##### RECORDS TO PROCESS #####
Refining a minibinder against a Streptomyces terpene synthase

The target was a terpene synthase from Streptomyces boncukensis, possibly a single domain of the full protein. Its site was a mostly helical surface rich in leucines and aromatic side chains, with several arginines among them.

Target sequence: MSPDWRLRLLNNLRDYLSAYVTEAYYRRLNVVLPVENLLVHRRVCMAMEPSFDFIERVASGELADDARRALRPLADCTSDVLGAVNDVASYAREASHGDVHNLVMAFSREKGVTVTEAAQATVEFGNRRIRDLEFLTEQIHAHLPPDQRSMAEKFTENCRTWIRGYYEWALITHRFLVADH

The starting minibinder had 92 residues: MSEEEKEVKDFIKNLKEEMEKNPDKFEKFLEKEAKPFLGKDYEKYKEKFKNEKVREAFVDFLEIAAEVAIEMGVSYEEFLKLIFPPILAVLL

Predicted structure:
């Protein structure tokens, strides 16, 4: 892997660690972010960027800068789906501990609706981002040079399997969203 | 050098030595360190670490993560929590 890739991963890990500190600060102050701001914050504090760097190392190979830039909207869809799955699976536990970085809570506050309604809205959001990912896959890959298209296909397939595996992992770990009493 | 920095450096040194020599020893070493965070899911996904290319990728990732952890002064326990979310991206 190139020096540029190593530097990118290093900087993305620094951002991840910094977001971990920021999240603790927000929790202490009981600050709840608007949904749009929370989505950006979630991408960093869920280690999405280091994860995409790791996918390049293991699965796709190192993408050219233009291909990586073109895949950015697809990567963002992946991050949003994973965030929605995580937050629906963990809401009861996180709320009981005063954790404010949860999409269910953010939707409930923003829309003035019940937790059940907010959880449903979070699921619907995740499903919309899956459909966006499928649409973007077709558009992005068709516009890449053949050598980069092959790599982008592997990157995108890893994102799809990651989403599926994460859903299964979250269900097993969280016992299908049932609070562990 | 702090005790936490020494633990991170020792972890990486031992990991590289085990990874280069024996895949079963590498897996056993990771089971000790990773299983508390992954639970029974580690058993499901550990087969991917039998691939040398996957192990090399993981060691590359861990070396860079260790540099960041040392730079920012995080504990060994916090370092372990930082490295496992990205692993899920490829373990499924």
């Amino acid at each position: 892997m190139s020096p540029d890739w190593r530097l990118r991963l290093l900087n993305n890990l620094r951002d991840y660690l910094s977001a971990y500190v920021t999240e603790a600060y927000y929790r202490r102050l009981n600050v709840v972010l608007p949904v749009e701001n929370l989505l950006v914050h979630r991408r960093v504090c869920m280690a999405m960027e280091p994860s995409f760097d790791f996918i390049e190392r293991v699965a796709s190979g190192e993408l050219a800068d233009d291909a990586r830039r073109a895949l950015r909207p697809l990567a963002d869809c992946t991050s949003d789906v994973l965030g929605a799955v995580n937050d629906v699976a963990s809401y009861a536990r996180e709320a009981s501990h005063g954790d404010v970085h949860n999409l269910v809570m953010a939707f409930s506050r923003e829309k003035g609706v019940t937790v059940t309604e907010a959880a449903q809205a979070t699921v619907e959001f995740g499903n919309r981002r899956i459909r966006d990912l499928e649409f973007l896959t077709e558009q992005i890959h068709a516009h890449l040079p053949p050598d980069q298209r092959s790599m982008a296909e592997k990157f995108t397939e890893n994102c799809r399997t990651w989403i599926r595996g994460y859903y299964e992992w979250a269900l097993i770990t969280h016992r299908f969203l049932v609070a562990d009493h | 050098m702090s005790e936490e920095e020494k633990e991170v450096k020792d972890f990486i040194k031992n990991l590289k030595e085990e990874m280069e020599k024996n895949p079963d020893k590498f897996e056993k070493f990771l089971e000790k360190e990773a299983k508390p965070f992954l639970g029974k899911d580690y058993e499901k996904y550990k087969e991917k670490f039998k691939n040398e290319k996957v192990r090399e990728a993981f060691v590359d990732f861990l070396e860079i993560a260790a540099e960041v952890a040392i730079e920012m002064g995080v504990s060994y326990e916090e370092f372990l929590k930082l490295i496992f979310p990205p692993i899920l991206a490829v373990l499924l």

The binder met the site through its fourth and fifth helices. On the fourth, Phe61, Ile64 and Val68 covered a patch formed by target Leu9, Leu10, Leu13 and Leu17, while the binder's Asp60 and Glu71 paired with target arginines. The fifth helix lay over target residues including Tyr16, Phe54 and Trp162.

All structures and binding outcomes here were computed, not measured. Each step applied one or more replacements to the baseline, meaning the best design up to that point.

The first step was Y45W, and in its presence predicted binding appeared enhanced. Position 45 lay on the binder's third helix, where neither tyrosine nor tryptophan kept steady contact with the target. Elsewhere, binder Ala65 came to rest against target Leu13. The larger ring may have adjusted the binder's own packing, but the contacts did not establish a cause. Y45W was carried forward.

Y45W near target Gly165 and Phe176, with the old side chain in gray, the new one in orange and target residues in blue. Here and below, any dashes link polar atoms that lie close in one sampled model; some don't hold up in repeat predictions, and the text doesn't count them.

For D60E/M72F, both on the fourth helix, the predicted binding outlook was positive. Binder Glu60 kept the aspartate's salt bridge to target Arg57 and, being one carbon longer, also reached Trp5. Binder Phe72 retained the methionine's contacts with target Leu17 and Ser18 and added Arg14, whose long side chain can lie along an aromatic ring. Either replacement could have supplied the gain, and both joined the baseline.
#####
##### RECORDS TO PROCESS #####
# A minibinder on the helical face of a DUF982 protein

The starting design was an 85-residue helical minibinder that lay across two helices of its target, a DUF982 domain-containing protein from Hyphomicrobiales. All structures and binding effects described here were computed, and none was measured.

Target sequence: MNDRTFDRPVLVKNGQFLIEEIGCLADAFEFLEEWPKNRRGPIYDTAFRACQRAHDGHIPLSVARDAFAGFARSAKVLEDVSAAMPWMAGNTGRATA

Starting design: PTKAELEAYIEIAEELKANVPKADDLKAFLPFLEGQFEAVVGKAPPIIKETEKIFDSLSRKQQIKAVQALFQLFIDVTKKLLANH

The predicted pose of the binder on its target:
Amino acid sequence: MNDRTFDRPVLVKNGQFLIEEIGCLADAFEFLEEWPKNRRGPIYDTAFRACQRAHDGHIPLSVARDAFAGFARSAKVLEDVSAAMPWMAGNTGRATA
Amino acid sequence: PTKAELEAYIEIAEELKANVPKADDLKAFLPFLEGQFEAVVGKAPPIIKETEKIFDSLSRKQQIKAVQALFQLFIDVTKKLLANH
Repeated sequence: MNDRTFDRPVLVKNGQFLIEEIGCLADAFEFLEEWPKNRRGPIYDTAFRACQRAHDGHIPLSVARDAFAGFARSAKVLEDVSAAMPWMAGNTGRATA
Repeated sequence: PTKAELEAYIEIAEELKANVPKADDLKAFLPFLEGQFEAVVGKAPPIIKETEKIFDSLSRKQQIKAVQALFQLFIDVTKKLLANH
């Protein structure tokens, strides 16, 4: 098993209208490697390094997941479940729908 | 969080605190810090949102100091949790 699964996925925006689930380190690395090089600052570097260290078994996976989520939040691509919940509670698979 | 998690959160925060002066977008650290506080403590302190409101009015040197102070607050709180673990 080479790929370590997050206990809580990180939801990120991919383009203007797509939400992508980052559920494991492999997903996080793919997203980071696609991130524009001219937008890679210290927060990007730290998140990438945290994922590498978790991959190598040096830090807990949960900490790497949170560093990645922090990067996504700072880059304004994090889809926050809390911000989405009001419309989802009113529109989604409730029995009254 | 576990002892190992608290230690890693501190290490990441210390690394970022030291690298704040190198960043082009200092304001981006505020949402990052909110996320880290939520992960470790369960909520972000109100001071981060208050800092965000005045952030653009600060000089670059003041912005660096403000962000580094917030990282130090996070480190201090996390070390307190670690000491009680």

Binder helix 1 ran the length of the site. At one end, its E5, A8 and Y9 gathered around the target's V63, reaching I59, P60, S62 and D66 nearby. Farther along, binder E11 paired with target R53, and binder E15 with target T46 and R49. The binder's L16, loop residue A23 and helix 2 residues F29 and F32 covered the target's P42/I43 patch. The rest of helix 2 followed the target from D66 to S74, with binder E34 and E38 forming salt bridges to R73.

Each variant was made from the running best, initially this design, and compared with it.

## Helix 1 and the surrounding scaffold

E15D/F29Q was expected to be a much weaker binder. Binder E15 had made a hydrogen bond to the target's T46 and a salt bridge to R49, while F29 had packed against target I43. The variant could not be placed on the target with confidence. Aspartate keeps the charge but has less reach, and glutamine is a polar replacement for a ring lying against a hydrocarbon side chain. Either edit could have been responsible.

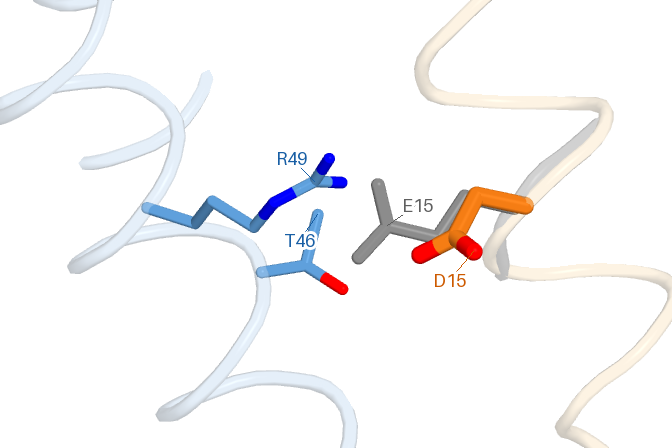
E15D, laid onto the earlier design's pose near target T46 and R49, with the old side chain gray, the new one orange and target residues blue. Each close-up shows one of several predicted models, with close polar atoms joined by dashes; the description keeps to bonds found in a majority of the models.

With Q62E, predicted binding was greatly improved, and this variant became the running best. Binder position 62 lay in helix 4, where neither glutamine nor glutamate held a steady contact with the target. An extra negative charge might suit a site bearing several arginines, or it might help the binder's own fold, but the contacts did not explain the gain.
#####
##### RECORDS TO PROCESS #####
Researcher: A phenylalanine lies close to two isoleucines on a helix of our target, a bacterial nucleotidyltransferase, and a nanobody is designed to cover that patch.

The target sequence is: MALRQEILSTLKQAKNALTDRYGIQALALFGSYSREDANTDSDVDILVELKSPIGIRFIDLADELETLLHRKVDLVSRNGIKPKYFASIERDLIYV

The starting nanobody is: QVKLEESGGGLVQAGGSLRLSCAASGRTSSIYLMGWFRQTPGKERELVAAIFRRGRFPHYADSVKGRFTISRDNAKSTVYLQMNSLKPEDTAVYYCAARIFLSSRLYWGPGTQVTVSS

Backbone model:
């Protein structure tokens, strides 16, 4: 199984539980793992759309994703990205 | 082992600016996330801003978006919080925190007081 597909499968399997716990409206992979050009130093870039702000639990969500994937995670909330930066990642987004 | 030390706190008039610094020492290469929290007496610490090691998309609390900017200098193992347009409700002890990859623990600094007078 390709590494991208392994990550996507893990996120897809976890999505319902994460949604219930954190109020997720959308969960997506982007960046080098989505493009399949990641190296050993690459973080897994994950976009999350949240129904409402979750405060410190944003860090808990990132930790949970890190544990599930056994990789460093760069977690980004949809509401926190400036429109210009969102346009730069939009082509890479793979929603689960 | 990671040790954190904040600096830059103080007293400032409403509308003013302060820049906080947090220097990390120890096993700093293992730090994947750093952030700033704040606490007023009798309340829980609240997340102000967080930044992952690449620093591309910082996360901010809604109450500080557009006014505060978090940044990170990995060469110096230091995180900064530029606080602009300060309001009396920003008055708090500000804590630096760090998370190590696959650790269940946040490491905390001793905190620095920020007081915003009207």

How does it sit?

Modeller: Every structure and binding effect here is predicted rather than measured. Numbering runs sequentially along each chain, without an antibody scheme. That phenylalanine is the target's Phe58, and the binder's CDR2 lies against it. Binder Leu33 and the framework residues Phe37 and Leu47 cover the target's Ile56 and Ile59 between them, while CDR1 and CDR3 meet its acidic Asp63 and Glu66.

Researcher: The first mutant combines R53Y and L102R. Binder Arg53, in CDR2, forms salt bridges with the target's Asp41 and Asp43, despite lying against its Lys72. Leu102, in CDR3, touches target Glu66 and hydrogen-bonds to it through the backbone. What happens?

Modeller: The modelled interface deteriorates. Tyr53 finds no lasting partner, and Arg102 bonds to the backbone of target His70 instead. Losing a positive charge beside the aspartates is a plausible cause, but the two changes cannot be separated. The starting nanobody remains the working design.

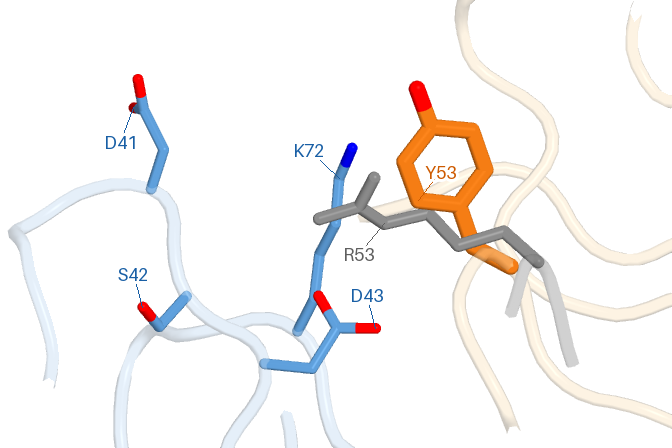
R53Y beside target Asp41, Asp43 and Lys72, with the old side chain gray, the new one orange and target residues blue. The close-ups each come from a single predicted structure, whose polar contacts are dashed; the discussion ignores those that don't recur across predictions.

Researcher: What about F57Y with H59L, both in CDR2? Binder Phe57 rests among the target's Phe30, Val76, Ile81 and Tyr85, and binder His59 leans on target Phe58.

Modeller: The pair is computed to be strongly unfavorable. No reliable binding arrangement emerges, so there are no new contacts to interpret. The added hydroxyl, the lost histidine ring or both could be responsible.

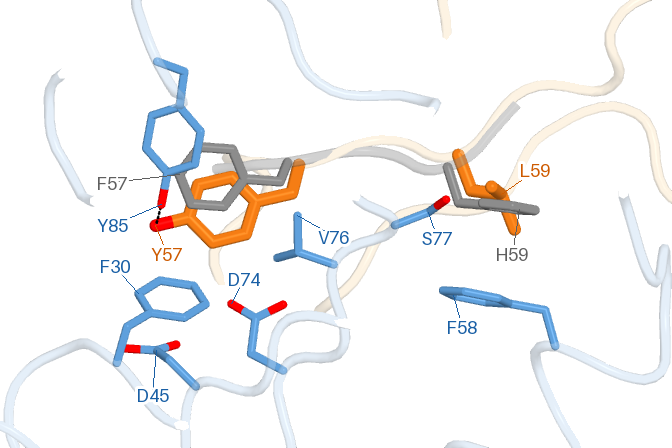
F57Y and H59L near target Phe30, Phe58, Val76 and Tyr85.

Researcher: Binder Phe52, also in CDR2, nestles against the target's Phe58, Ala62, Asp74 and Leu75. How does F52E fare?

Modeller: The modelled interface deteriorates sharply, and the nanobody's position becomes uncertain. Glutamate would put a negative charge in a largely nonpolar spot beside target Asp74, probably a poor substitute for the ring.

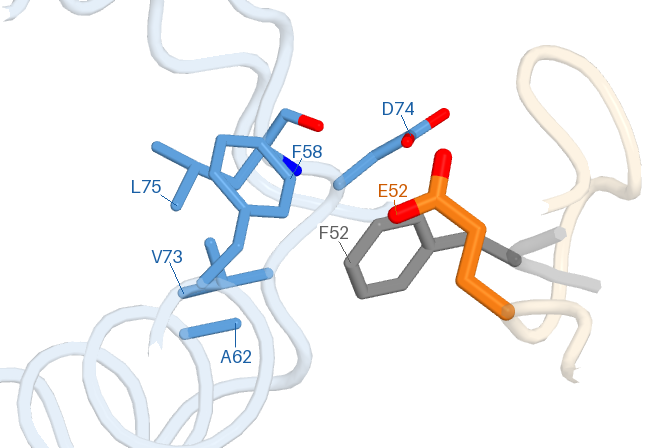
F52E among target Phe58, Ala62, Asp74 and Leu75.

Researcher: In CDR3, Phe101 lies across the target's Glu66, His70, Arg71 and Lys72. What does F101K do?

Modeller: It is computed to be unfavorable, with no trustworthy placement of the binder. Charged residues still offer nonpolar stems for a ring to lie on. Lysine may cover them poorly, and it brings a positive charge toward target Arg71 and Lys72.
#####
▶ ABOUT THIS EXERCISE: Find each line holding the string "responsible" in the listing above, then copy it.

▶ SOLUTION FOR THIS PROBLEM:
E15D/F29Q was expected to be a much weaker binder. Binder E15 had made a hydrogen bond to the target's T46 and a salt bridge to R49, while F29 had packed against target I43. The variant could not be placed on the target with confidence. Aspartate keeps the charge but has less reach, and glutamine is a polar replacement for a ring lying against a hydrocarbon side chain. Either edit could have been responsible.
Modeller: The pair is computed to be strongly unfavorable. No reliable binding arrangement emerges, so there are no new contacts to interpret. The added hydroxyl, the lost histidine ring or both could be responsible.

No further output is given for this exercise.